А она в это время с мокрыми глазами притулилась в Андрюхином кресле. Сегодня в ней нет обычной тигриной царственности, вид жалкий и робкий. И расставание получается горестным. Она даже завидует Сокольскому, хотя чувствует, что очень виновата в том, что происходит. Кто подбил Романыча поставить в номер Крота? Она, поганка. Знала ведь, что идёт по острому лезвию. Так зачем и его за собой тянула? Ну кто, кто такие ей эта Елена Кротова с её безмозглыми дочками? Какое дело лично ей и до самого Крота? Как-нибудь прожила бы и без этой публикации. Так нет! Как почуяла, что дело всё же может выгореть, так будто осатанела. Прямо какой-то идиотский праведный зуд одолел, пить-есть не могла, пока не увидела в газете свои измышления!

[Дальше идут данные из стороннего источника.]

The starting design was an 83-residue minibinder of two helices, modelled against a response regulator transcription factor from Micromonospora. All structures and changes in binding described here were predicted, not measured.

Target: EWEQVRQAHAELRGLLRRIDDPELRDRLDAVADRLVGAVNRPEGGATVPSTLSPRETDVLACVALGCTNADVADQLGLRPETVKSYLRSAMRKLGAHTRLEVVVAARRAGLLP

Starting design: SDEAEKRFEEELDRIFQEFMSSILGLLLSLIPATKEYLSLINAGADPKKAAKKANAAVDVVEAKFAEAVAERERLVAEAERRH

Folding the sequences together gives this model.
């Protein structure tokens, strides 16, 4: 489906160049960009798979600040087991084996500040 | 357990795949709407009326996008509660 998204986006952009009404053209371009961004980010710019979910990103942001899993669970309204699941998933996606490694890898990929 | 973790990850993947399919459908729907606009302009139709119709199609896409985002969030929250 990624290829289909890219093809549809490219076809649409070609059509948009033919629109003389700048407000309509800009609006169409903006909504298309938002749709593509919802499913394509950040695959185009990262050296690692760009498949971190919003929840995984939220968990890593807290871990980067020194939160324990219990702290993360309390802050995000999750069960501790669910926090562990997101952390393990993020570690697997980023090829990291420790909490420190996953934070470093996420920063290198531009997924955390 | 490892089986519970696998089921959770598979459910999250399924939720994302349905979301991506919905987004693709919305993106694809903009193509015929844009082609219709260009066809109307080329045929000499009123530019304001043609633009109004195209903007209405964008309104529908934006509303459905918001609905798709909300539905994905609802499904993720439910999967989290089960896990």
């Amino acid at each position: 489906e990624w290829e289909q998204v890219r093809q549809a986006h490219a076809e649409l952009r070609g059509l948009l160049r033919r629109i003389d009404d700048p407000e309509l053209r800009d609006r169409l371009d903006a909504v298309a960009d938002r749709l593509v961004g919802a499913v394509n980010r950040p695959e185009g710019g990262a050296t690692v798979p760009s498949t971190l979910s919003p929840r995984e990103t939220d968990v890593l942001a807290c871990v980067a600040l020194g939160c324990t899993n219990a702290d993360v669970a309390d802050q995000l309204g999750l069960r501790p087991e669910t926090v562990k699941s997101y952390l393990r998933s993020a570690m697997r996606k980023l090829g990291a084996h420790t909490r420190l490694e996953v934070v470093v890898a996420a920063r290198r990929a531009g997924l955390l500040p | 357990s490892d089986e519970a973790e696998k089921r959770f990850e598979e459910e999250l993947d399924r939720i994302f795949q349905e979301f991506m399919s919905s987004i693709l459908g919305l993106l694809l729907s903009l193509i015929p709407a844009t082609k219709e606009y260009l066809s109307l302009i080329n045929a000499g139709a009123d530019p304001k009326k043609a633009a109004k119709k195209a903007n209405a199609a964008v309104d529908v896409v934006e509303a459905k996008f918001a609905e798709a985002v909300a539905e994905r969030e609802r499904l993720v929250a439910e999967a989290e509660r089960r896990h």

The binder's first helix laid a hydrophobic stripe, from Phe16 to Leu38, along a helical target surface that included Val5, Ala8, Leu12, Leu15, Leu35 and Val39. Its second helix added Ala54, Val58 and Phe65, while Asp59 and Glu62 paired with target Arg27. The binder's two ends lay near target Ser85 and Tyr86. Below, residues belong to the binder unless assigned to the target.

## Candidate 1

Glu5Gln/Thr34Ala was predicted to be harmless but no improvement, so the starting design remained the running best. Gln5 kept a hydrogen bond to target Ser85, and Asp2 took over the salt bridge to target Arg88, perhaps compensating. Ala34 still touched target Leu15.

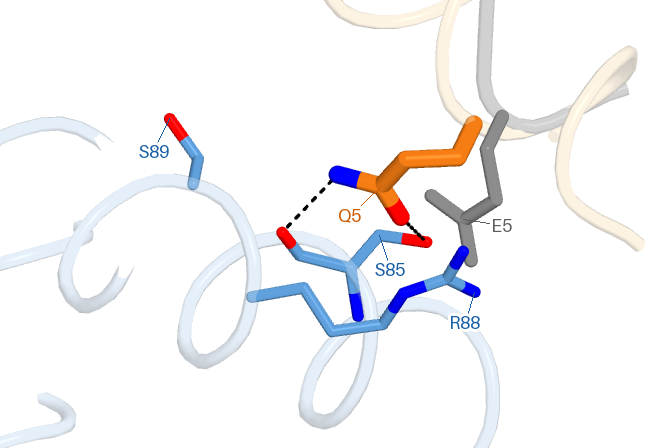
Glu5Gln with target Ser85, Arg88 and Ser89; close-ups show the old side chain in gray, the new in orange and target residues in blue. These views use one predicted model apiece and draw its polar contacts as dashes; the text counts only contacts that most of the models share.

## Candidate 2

И теперь вот Андрей уходит, деликатно притворив редакционную дверь, а она остаётся. Позорно остаётся, покоряясь обстоятельствам. Остаётся, потому что эта газетёнка есть её единственное место работы и источник прокорма. Уйди она, и сына содержать будет не на что. Триш, подписывая свой иезуитский приказ, наверняка держал в уме и это. Лупцуя, привязывал к стулу, так сказать…

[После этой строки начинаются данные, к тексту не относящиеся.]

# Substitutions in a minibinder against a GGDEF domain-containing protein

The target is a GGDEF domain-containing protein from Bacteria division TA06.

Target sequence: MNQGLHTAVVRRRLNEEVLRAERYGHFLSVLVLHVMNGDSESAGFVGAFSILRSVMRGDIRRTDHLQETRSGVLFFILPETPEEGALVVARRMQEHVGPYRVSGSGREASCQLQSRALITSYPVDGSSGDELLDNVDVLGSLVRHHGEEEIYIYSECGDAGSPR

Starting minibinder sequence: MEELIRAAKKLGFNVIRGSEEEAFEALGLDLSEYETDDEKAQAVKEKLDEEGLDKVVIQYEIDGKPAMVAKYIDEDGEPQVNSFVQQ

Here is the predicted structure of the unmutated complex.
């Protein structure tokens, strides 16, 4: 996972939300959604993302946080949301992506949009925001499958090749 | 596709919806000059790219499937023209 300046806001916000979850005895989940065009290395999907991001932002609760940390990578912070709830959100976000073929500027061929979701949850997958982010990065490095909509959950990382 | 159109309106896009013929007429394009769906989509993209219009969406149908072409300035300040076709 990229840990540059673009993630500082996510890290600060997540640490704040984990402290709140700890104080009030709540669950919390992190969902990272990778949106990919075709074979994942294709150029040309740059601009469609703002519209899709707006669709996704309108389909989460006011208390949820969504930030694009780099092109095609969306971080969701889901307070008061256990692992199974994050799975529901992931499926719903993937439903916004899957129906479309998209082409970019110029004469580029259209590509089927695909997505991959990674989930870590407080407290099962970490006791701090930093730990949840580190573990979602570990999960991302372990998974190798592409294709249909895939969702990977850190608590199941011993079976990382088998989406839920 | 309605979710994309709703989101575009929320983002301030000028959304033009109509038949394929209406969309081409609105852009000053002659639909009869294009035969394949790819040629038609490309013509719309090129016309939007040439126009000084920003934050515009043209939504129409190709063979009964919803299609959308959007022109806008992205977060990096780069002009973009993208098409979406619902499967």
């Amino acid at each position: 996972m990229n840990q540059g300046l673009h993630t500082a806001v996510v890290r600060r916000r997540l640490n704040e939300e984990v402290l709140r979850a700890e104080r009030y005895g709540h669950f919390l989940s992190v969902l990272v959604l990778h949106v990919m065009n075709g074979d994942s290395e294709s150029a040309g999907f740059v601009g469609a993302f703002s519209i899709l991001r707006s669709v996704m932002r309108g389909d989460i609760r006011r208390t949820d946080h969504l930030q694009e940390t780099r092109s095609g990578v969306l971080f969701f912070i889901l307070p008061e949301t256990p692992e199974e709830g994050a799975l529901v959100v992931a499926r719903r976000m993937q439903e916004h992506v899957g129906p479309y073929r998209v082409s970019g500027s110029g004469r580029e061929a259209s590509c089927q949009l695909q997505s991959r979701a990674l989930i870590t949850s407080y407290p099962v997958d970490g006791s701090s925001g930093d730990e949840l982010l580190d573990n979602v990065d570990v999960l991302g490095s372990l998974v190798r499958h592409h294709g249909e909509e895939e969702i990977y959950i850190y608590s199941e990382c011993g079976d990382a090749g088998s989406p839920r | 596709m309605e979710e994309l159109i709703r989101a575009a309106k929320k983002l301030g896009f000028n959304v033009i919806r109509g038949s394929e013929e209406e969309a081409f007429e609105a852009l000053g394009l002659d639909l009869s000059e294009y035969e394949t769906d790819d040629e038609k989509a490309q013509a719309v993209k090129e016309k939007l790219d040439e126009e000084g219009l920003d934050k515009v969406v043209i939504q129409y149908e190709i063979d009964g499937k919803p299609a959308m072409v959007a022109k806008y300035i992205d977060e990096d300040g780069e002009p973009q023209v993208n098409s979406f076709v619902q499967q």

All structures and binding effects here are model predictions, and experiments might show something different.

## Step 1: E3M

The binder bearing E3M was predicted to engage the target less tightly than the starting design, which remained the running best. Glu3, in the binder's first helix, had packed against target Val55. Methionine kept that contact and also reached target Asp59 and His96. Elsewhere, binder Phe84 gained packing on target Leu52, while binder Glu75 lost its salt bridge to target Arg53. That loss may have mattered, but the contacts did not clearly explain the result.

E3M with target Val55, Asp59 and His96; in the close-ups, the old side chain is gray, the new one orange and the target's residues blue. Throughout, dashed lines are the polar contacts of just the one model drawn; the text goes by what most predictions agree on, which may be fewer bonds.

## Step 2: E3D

Конечно, Андрей мог бы не гнать лошадей. В конце концов, выговор, и даже лишение премии – всего-то одной малюсенькой кучки денежек – можно перетерпеть. Триш не зверь, с сотрудников крупную стружку снимает не часто. Сегодня лишил премии – завтра засовестится и новую, ещё жирнее, выпишет. Она вообще не помнит, чтобы главред когда-либо наказывал своего зама. Андрюха для него каменная стена, и Триш всегда любовно протирал эту стену мягкой тряпочкой. Что на него нашло, что они там на этом своём совещании друг другу наговорили? Танька, которую как раз в это время чёрт занёс в кабинет, божится, что Сокольский своими кувалдами намахивался на Ниткина. Может, в этом причина? Андрей ей ничего не говорит, только невесело отшучивается: мол, Смешляевой с последней чарки что-то не то привиделось. И вообще ты, Лорик, не дрейфь прорвёмся! На наш век пасквильных газетёнок хватит!
Лариса думает свою думу, а Андрей Романович, глядя на её удручённое личико – свою. Вот был бы потвёрже, послал бы её с этим Кротом подальше, – и не лила бы сейчас слёзы хорошая красивая женщина. Зачем вообще она в эту драчку затесалась?

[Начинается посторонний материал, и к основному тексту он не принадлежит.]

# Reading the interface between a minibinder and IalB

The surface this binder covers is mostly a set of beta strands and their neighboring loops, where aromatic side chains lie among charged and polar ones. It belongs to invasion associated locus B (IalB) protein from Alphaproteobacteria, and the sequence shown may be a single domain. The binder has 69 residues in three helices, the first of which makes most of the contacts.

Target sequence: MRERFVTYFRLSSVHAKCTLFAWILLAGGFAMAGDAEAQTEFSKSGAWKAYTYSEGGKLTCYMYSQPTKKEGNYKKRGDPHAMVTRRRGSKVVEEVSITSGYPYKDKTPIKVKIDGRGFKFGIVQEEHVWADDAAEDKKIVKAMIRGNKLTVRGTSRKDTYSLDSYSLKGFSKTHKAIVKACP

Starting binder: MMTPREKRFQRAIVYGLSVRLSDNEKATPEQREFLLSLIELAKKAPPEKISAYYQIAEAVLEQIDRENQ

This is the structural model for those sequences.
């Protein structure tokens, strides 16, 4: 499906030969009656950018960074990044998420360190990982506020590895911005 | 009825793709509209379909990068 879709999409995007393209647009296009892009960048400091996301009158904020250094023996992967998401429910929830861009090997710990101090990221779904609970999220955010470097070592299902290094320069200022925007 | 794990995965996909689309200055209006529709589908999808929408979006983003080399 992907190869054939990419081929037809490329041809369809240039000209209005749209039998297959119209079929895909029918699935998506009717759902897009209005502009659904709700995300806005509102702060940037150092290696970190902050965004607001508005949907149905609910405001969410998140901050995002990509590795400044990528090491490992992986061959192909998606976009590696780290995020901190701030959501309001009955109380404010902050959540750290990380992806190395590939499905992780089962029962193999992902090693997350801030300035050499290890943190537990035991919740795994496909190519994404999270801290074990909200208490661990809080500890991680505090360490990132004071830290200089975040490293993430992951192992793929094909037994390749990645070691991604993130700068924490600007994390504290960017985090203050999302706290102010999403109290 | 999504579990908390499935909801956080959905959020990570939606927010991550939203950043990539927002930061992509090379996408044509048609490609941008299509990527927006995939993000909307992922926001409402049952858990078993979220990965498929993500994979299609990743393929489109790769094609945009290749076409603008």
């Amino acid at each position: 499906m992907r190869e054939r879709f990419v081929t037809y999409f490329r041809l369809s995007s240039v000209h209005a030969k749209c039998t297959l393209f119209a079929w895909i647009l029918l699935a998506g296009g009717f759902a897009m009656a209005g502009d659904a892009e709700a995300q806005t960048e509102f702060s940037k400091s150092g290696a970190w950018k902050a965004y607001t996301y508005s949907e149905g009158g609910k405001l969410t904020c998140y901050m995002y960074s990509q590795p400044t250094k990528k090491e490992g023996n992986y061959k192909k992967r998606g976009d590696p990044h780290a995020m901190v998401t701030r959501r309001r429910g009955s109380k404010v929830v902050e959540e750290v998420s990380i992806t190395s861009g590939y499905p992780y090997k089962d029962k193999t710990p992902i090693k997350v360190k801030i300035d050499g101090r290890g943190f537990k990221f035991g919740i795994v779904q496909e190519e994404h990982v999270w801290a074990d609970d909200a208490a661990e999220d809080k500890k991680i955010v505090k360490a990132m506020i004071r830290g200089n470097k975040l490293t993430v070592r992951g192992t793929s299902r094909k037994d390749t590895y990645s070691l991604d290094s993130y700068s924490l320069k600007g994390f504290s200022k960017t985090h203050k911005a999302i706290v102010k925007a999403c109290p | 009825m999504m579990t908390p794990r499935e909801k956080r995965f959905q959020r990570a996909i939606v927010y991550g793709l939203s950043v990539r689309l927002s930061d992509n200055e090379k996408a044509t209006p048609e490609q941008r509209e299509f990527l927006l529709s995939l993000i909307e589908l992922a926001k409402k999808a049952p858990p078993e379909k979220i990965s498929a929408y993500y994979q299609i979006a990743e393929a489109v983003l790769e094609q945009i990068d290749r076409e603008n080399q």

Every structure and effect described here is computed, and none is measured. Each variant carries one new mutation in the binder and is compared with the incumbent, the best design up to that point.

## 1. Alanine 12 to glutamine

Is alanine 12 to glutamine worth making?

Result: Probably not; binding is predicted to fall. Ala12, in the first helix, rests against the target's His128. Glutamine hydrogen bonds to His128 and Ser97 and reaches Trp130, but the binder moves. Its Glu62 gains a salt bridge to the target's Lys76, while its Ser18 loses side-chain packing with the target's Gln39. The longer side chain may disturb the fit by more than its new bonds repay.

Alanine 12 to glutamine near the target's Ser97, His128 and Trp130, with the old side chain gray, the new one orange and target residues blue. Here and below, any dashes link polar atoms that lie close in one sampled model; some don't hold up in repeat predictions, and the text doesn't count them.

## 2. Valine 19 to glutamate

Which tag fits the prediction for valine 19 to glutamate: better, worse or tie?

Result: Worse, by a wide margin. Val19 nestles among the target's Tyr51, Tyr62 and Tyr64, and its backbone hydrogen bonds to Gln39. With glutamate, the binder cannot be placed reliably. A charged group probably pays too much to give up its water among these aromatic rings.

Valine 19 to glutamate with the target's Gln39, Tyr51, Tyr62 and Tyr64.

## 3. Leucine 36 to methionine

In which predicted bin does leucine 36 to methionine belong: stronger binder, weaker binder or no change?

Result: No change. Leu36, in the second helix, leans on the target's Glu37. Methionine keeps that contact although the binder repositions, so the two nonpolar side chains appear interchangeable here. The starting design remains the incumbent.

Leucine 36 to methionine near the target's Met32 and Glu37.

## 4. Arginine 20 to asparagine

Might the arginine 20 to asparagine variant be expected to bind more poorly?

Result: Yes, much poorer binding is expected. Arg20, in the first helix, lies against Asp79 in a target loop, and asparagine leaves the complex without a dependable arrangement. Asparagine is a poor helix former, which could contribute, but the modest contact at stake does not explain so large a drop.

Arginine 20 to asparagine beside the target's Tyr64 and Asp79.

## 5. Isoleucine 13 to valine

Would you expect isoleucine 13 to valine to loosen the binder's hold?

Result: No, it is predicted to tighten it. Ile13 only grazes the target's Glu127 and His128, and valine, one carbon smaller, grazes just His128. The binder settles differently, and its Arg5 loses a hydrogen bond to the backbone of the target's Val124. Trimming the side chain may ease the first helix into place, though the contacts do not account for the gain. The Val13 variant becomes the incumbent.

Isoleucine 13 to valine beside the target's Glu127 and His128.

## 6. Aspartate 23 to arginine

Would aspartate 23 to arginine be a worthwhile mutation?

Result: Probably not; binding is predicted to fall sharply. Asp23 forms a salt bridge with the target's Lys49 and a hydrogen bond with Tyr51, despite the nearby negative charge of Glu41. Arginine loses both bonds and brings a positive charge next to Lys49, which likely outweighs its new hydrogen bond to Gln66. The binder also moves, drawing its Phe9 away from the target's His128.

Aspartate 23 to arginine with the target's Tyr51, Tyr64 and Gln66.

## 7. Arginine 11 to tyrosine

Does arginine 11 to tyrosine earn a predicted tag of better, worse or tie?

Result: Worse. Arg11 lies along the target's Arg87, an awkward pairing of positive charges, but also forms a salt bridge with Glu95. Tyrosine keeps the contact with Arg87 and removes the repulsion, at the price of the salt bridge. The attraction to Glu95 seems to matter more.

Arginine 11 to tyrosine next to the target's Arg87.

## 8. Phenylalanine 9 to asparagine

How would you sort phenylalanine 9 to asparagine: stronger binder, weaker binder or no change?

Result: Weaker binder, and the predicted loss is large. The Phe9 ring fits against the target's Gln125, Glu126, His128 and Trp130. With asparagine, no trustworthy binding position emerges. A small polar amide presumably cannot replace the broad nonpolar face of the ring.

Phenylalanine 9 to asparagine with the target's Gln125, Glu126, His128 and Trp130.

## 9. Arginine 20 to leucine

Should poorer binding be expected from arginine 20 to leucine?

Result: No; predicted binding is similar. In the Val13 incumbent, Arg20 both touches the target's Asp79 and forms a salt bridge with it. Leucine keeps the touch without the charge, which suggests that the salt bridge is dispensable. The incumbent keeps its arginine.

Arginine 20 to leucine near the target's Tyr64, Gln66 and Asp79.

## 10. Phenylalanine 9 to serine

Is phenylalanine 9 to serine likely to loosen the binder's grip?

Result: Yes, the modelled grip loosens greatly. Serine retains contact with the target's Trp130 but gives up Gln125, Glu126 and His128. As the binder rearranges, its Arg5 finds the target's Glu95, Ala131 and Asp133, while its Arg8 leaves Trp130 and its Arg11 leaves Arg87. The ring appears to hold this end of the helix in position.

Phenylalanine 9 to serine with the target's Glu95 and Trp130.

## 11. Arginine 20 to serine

Кстати о женщине: что за друг сердечный у неё образовался? Они приятельствовали уже так долго, что Сокольский сделался для Лебедевой кем-то вроде подружки. Лорик иногда даже посвящала его в свои амурные приключения. Но ни о каких новых сногсшибательных бой-френдах ему не сообщала. Давно, ещё зимой, как-то обмолвилась о неком бизнесмене из знакомцев Ниловой, с которым вроде всё да, а вроде и нет. Но о вновь обретённых кавалерах он ничего не знал. Что там за чел такой, взбаламутивший всю редакцию?
А что уходит он, так то всё к лучшему. Ему давно уже обрыдла газетная суета, давно хочется засесть в тиши за серьёзную писанину. Нынешний сволочной эпизод – это лишь повод исполнить окончательно созревшее решение. Пойдёт в городское отделение Союза журналистов, место там давно его ждёт. Денег поменьше, зато свобода, время, простор для мыслей…
– Ну, Лорик, не грусти! Я же не умираю. Мы с тобой ещё встретимся, ещё повоюем!
Лариса, изобразив улыбку, подняла на него глаза. Он-то не умирает, а вот она…
– Я, наверно, вот что должен сказать: это по моему настоянию тебя в рекламу сослали. Да-да!